Since 2020, through the Radical Imagination for Racial Justice (RIRJ) Initiative, Hester Street has partnered with the Surdna Foundation to provide grants and in-depth technical assistance to creative programs that advance racial and environmental justice through the lens of arts and culture. 

We are excited to announce our new cohort of RIRJ grantees for the 2023 grant cycle: Centro para la Reconstrucción del Hábitat (CRH), Chhaya CDC, and Little Manila Queens Bayanihan Arts!

 

Centro para la Reconstrucción del Hábitat (CRH) is an organization focused on transforming vacant properties in Puerto Rico into assets for long-term community development and resilience. 

As part of RIRJ, CRH is working in the Piñones community in the municipality of Loíza, east of San Juan, to address vacant properties in flood-prone zones that cannot be safely converted into housing. Through a community placemaking plan and a participatory code enforcement program, they will involve residents in transforming these spaces into community assets that increase housing, environmental, and cultural resiliency. 

 

Chhaya CDC’s mission is to build the power, housing stability, and economic well-being of South Asian and Indo-Caribbean (SAIC) communities in New York City by working at the intersection of housing justice, racial justice, and environmental justice.  

As part of RIRJ, Chhaya will engage Richmond Hill’s South Asian and Indo-Caribbean communities to transform an existing public space into Richmond Hill Diversity Place. This effort seeks to address a lack of secular public spaces in this area and will create a gathering place for artistic expression, cultural celebrations, community organizing and civic engagement. 

 

Little Manila Queens Bayanihan Arts is a collaboration between artists and cultural workers who support community-based arts and creative placekeeping efforts for the diasporic Filipino community in Woodside, Queens and the greater NYC area.

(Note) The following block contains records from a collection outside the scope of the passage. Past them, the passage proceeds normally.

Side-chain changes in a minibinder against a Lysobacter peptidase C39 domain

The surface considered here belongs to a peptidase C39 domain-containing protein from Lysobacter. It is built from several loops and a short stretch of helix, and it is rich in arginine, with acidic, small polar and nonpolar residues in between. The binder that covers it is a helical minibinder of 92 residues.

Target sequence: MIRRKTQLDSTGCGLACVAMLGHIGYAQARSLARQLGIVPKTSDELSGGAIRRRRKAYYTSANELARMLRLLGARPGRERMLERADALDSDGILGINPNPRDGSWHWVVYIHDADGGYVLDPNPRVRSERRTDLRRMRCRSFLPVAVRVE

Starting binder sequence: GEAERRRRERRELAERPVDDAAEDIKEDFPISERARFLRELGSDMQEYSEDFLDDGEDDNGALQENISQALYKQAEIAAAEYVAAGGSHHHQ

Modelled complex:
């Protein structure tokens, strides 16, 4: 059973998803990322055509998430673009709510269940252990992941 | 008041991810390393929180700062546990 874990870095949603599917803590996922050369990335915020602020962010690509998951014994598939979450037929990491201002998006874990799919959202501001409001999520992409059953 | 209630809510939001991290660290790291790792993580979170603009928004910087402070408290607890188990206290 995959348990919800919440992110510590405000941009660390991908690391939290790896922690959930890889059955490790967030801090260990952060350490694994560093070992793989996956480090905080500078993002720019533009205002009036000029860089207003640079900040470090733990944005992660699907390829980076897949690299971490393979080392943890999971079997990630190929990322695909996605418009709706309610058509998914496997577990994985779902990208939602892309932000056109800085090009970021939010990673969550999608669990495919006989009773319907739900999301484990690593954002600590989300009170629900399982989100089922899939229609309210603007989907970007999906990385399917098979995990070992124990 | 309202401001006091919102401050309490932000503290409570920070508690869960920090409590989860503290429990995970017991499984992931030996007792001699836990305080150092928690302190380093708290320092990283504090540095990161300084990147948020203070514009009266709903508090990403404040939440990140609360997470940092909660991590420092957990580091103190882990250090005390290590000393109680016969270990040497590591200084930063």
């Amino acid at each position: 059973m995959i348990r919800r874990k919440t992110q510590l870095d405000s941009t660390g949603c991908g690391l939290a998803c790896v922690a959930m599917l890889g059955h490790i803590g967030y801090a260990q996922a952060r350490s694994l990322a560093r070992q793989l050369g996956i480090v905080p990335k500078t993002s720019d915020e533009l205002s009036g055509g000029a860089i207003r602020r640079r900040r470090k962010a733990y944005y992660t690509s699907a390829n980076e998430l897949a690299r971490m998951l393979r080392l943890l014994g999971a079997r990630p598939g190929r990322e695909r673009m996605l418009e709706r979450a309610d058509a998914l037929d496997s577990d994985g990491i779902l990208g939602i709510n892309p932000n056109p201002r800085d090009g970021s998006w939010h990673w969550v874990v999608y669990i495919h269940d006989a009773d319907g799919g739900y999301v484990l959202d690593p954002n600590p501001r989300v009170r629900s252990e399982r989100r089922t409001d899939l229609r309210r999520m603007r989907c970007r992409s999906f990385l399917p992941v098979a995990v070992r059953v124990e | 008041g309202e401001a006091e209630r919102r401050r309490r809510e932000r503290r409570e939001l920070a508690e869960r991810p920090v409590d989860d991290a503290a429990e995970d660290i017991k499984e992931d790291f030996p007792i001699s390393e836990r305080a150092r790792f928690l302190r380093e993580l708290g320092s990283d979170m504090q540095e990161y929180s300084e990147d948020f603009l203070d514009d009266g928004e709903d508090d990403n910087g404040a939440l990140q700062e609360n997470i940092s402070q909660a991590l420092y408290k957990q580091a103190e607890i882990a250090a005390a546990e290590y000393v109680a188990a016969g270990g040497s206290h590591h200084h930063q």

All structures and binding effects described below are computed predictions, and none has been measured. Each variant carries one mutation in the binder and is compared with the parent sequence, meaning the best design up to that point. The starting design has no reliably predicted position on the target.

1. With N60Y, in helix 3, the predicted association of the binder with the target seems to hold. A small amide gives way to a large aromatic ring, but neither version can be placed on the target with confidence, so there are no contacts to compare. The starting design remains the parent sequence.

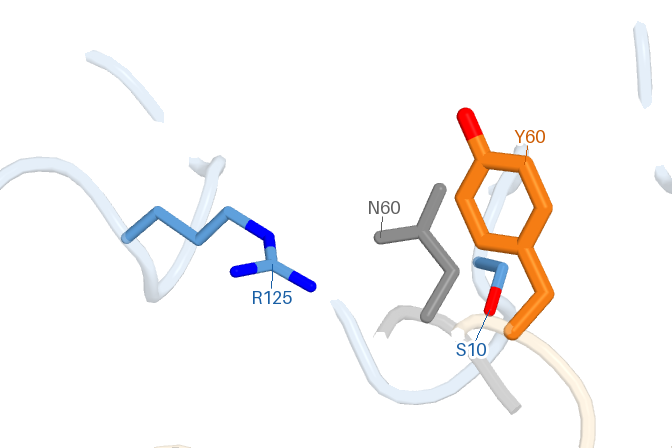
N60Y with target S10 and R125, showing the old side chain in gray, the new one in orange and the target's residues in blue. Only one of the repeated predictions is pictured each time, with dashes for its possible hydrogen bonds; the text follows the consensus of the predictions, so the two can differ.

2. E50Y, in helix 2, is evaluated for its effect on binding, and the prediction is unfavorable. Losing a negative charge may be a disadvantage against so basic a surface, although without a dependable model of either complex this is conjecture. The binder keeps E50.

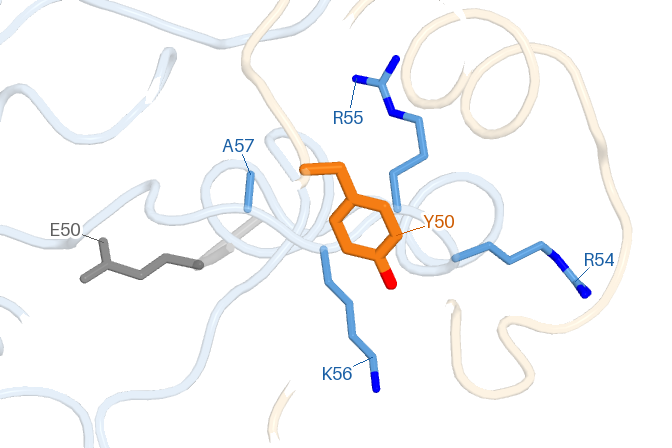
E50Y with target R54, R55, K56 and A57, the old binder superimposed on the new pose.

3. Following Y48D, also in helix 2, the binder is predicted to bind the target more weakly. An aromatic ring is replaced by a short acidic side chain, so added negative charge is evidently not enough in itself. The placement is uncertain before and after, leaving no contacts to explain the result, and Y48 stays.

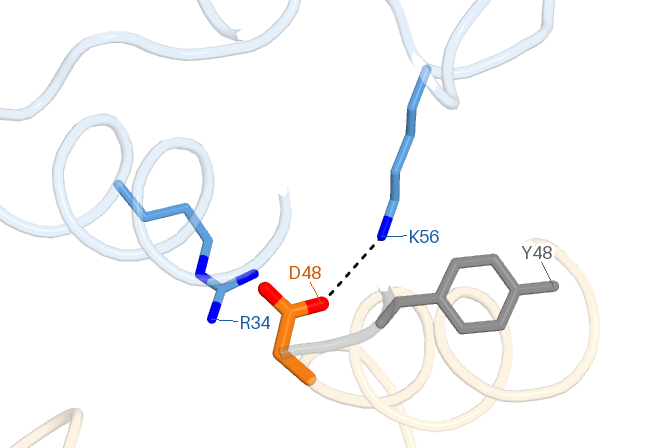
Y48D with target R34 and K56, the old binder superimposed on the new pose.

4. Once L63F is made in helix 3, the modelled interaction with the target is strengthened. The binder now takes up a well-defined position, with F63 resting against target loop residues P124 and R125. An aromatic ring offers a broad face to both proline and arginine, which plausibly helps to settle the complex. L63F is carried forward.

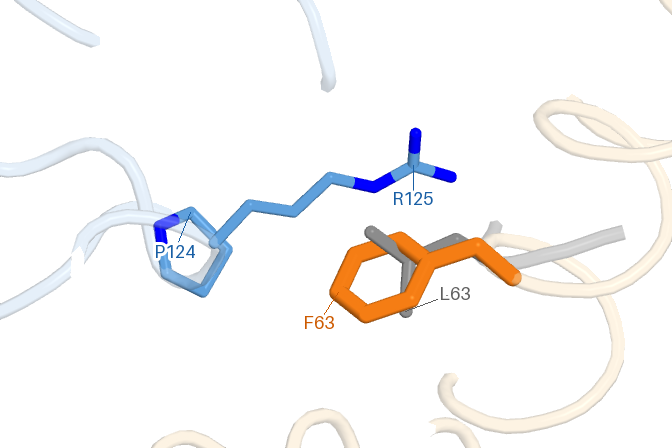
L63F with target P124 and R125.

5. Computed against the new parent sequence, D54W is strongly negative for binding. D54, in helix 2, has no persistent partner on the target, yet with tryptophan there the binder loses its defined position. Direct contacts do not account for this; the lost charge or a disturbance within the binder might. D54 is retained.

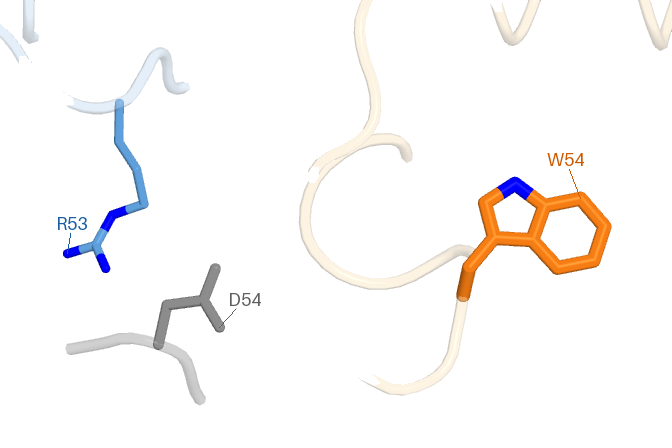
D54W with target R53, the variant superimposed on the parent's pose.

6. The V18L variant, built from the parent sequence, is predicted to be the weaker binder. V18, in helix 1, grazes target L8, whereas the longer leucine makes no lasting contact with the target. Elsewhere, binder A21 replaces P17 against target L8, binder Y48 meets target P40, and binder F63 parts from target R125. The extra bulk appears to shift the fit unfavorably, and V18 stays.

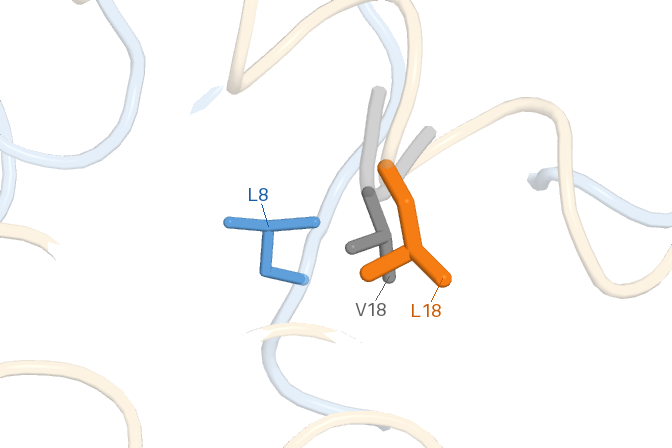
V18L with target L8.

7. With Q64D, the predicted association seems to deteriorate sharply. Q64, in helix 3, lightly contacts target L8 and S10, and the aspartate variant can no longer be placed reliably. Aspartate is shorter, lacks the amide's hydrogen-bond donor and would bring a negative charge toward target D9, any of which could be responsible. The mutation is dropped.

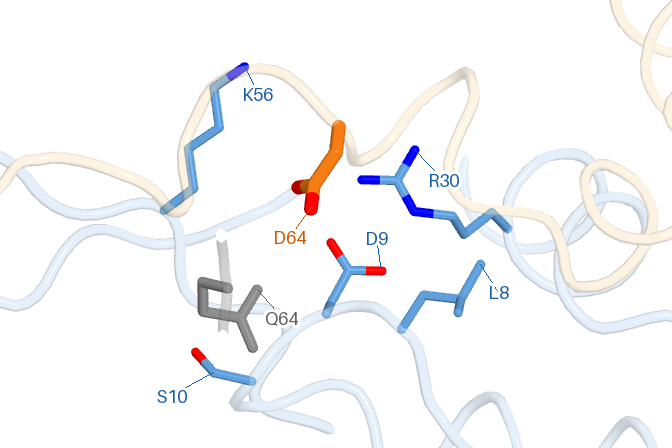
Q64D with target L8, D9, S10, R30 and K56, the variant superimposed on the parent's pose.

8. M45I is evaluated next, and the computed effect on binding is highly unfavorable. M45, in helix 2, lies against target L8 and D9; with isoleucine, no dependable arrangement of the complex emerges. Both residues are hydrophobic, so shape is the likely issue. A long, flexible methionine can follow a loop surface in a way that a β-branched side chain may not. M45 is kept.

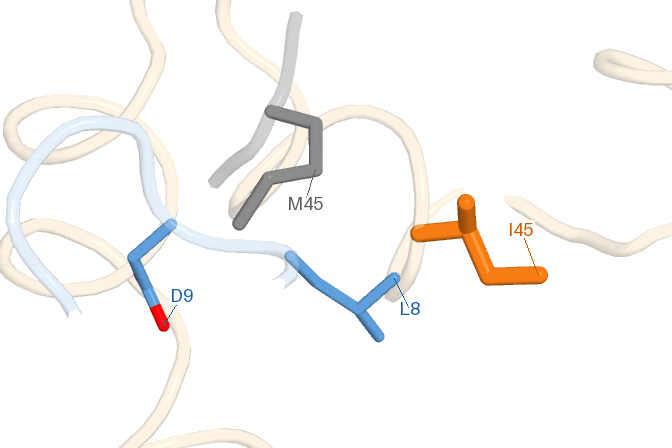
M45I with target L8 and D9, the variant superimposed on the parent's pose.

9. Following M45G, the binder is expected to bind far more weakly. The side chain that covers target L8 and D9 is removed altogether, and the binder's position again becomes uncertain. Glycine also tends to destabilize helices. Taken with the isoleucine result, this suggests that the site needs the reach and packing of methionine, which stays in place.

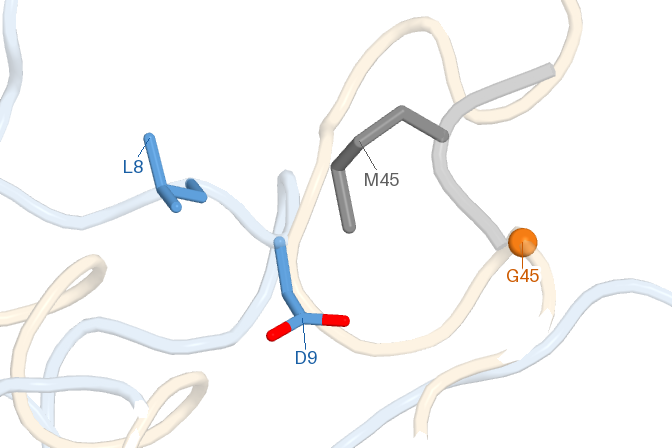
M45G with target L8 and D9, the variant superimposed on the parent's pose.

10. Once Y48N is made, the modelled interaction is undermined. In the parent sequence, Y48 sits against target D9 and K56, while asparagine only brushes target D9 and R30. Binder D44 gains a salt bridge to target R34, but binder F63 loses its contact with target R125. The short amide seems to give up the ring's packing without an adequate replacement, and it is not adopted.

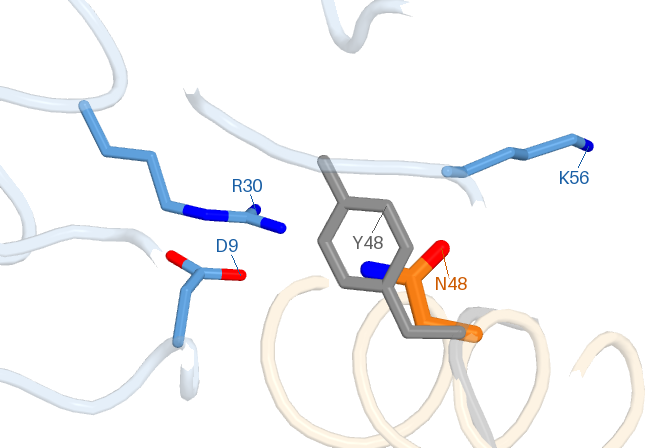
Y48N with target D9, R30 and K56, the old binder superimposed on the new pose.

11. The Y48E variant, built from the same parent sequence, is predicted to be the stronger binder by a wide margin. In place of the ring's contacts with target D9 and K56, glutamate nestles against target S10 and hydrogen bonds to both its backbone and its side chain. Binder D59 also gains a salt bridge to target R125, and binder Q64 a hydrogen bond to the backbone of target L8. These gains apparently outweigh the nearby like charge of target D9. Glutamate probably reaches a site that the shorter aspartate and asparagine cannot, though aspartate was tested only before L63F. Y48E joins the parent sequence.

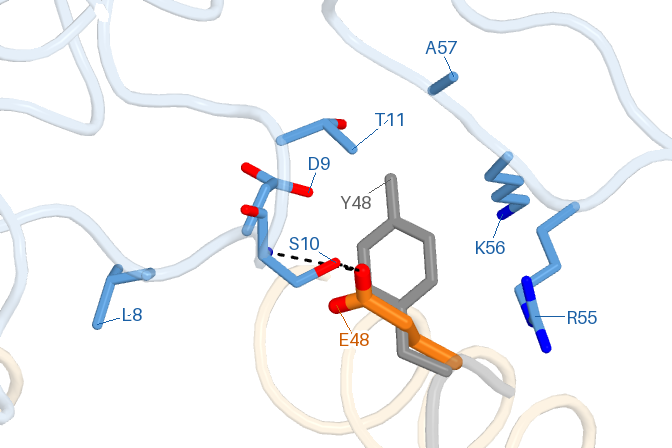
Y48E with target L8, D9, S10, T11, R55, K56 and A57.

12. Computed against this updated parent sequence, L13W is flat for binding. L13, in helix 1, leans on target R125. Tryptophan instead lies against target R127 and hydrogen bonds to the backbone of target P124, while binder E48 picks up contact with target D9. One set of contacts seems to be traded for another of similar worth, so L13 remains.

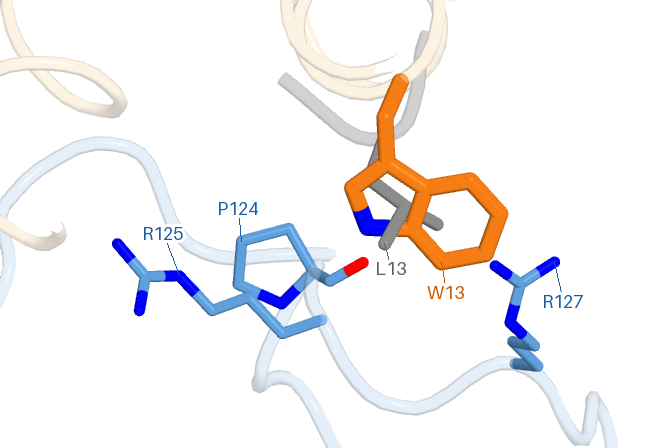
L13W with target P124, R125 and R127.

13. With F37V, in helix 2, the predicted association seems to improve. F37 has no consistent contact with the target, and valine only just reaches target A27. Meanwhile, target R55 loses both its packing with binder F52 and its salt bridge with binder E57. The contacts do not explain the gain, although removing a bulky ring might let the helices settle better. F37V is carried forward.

As part of RIRJ, Little Manila Queens will explore how clothing and textile waste in NYC and the second hand economy that exports it to the Philippines have implications for climate justice for both the diaspora and the communities in the islands, drawing connections between issues like colonialism, immigration, assimilation, consumption, pollution and climate change. Through public space activations, artistic interventions and popular education, Little Manila aims to address environmental justice in a way that feels culturally relevant for the Filipino community.